Stored data entries
◆ ◆ ◆ ◆
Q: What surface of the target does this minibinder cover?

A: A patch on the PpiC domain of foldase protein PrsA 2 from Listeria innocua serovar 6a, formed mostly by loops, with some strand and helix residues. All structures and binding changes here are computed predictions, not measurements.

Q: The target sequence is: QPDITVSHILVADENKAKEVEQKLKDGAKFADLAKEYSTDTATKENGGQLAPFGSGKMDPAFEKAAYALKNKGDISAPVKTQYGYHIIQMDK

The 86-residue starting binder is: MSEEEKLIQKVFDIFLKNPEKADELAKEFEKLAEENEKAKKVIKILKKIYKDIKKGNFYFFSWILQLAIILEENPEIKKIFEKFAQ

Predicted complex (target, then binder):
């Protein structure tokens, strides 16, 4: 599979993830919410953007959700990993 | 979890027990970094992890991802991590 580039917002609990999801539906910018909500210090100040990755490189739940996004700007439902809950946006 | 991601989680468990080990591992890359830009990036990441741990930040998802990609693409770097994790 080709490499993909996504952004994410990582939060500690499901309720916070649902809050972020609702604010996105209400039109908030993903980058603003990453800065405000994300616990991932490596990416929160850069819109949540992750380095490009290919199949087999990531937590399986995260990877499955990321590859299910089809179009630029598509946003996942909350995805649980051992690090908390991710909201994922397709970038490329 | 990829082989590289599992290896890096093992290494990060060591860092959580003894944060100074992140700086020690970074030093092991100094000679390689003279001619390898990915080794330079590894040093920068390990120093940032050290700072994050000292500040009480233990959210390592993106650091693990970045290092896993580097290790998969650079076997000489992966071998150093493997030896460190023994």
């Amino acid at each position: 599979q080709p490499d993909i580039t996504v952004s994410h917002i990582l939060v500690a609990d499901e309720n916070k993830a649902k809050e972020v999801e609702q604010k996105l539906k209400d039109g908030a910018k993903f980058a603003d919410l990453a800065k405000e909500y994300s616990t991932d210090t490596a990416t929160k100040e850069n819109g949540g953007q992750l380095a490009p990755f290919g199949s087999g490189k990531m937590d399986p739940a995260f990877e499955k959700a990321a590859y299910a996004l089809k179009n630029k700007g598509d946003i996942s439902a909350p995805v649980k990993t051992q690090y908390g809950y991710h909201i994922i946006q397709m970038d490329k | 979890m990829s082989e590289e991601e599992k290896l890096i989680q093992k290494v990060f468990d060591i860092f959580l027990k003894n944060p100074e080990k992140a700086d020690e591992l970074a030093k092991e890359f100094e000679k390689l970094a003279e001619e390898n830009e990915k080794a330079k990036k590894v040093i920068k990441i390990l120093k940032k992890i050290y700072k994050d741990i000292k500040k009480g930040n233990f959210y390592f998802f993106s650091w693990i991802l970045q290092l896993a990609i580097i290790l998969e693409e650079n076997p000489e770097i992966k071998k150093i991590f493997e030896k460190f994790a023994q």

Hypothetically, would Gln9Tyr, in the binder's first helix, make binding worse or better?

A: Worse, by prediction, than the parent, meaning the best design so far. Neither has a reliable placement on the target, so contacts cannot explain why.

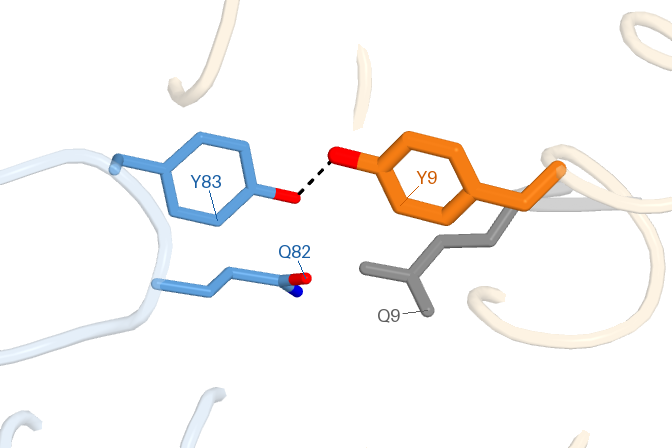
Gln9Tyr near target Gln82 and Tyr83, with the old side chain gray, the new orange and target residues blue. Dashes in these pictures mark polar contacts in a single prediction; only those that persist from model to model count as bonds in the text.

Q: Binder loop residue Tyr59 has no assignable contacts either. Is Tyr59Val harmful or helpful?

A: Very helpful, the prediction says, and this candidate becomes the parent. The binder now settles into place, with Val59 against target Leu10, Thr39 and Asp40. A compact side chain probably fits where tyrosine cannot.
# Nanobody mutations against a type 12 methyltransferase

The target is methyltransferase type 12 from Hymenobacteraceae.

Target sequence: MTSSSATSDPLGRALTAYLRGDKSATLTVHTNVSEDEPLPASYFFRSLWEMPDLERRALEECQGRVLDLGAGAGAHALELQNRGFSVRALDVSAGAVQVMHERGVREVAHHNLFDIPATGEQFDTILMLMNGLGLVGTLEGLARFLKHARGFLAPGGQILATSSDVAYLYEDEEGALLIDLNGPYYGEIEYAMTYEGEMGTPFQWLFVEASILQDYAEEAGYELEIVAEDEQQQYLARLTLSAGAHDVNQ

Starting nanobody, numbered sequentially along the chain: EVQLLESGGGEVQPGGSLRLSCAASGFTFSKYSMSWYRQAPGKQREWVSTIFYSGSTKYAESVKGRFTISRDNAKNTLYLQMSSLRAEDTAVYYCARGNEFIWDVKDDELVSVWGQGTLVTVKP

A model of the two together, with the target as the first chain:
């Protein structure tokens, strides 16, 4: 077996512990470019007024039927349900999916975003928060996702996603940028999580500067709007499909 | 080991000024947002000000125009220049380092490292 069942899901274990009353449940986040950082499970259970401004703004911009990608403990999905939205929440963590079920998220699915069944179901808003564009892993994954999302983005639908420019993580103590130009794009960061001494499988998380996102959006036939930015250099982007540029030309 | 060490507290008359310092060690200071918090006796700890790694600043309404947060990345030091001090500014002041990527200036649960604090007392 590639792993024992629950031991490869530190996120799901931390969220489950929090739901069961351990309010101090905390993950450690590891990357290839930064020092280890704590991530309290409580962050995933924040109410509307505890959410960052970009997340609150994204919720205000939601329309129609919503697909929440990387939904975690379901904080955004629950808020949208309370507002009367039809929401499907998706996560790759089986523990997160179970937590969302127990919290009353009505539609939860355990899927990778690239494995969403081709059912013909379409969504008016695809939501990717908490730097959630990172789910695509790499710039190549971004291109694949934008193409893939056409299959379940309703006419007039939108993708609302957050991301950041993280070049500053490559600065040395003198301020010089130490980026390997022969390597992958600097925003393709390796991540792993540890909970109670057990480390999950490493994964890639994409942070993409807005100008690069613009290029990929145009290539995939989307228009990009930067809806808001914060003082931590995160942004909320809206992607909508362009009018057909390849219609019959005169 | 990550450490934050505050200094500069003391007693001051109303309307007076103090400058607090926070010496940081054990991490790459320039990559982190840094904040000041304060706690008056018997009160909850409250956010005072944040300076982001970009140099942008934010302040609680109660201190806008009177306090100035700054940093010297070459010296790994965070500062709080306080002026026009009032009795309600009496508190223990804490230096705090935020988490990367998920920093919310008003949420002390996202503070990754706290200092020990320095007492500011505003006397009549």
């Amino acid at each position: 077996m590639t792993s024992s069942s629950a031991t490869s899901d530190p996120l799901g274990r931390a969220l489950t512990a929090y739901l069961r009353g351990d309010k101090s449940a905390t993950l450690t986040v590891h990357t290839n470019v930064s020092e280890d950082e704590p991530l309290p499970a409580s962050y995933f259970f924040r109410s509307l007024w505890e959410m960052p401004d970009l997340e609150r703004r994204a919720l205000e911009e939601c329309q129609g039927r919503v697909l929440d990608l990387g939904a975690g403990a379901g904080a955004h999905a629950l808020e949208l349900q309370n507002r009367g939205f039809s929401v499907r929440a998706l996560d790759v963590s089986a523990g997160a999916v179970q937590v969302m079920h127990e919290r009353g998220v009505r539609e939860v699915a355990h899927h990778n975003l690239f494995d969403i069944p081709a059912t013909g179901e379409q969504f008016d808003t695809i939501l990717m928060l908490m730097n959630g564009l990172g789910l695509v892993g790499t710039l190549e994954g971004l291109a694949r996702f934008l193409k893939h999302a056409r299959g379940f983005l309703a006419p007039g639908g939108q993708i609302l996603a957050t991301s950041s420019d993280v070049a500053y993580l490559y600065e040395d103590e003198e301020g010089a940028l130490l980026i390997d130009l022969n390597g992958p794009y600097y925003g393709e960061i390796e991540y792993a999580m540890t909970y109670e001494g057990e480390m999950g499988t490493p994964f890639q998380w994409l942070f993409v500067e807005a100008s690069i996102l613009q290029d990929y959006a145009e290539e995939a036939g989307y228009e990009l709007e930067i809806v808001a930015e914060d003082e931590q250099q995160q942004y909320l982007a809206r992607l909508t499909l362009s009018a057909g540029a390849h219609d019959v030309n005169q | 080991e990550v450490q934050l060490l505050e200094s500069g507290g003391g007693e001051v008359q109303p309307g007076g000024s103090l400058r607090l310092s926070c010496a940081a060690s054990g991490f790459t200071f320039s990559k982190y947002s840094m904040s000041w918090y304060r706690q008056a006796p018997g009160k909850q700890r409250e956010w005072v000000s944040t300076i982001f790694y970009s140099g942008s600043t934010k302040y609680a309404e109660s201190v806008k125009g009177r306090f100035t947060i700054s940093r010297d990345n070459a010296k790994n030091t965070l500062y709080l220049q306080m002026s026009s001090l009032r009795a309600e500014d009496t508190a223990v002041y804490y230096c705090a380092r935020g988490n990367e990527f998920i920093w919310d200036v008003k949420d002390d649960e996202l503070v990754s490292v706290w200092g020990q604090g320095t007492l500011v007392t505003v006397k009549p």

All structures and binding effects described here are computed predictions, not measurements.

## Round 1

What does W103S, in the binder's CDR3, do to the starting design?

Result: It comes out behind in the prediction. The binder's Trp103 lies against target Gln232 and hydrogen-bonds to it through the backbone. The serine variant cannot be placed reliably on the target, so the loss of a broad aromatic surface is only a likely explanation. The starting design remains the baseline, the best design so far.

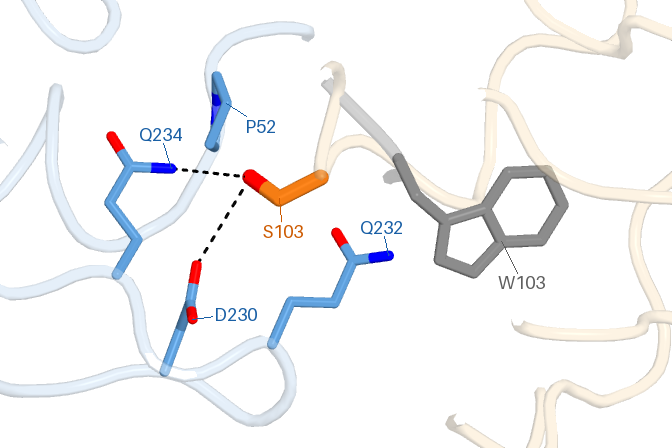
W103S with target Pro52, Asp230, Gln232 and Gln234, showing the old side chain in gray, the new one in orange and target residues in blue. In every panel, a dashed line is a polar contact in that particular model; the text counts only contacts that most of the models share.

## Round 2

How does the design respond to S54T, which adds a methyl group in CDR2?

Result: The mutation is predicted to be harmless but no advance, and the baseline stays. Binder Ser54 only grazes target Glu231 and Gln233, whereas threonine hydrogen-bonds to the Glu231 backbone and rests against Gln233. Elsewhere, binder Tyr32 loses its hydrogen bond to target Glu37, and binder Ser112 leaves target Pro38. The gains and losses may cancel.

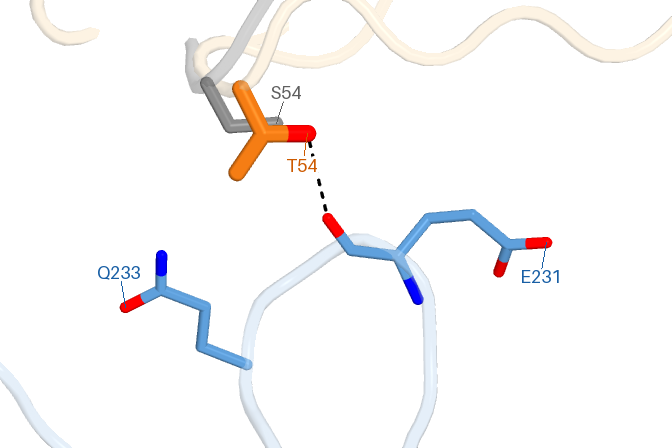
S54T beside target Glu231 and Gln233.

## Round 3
◆ ◆ ◆ ◆
[WHAT THE TASK REQUIRES]: Starting at the line that has "# Nanobody mutations" and ending at the line that has "A model of the", please write out the lines above exactly, leaving out all others.

[TASK RESPONSE]:
# Nanobody mutations against a type 12 methyltransferase

The target is methyltransferase type 12 from Hymenobacteraceae.

Target sequence: MTSSSATSDPLGRALTAYLRGDKSATLTVHTNVSEDEPLPASYFFRSLWEMPDLERRALEECQGRVLDLGAGAGAHALELQNRGFSVRALDVSAGAVQVMHERGVREVAHHNLFDIPATGEQFDTILMLMNGLGLVGTLEGLARFLKHARGFLAPGGQILATSSDVAYLYEDEEGALLIDLNGPYYGEIEYAMTYEGEMGTPFQWLFVEASILQDYAEEAGYELEIVAEDEQQQYLARLTLSAGAHDVNQ

Starting nanobody, numbered sequentially along the chain: EVQLLESGGGEVQPGGSLRLSCAASGFTFSKYSMSWYRQAPGKQREWVSTIFYSGSTKYAESVKGRFTISRDNAKNTLYLQMSSLRAEDTAVYYCARGNEFIWDVKDDELVSVWGQGTLVTVKP

A model of the two together, with the target as the first chain:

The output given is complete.